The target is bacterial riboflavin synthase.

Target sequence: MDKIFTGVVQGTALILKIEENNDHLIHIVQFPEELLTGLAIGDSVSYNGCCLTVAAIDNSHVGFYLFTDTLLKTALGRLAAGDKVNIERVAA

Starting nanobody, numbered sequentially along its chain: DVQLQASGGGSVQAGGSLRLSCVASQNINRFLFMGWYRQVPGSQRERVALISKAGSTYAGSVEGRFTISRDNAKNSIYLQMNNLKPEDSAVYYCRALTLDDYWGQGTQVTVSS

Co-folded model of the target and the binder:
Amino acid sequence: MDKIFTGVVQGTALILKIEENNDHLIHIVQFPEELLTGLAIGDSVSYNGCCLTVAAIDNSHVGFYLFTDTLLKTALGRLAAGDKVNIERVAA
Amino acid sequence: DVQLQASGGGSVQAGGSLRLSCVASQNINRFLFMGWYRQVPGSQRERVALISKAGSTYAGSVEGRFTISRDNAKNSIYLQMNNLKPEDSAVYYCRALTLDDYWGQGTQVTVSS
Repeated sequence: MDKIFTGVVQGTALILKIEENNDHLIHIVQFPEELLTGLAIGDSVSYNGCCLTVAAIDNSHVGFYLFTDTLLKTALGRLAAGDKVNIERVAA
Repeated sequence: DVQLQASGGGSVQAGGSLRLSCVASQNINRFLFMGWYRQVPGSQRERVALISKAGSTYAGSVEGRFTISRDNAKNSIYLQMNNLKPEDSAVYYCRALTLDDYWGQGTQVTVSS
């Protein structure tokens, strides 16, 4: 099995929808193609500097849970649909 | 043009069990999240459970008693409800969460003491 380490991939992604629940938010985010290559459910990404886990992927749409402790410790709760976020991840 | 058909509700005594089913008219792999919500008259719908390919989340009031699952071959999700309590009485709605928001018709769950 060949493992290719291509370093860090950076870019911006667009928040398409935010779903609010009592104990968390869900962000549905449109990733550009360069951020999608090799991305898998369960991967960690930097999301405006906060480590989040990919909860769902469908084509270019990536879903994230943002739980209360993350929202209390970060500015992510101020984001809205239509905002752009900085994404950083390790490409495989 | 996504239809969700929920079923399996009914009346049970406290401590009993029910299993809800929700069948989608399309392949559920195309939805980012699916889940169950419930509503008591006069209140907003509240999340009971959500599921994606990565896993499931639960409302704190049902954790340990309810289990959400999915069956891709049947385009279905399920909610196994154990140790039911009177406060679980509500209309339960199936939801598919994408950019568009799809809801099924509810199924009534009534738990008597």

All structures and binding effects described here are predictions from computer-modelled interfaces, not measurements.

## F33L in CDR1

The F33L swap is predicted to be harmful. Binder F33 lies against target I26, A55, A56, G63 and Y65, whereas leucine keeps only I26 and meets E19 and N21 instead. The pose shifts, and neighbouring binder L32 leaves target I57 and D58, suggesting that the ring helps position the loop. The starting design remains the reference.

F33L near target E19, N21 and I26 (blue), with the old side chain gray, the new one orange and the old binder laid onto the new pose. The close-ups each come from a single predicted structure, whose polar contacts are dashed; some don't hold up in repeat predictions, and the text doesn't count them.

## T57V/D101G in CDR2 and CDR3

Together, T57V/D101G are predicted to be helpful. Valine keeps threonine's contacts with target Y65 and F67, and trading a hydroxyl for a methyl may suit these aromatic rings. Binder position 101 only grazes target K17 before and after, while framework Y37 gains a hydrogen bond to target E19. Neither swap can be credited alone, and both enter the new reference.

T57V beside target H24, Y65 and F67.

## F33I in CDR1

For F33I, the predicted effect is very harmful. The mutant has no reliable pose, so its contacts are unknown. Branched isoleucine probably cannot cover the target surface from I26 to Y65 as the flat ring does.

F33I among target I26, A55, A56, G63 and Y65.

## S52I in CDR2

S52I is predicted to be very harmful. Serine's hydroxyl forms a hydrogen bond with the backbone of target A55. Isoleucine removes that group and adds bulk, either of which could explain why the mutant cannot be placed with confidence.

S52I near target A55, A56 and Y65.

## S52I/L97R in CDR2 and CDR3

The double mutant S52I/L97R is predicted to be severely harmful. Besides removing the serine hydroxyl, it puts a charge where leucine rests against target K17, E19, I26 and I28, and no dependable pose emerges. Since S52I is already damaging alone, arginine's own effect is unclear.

> **The problem**
Looking through the entries, count the lines that hold the word "cannot" and state that count alone.

> **Response for this exercise**
2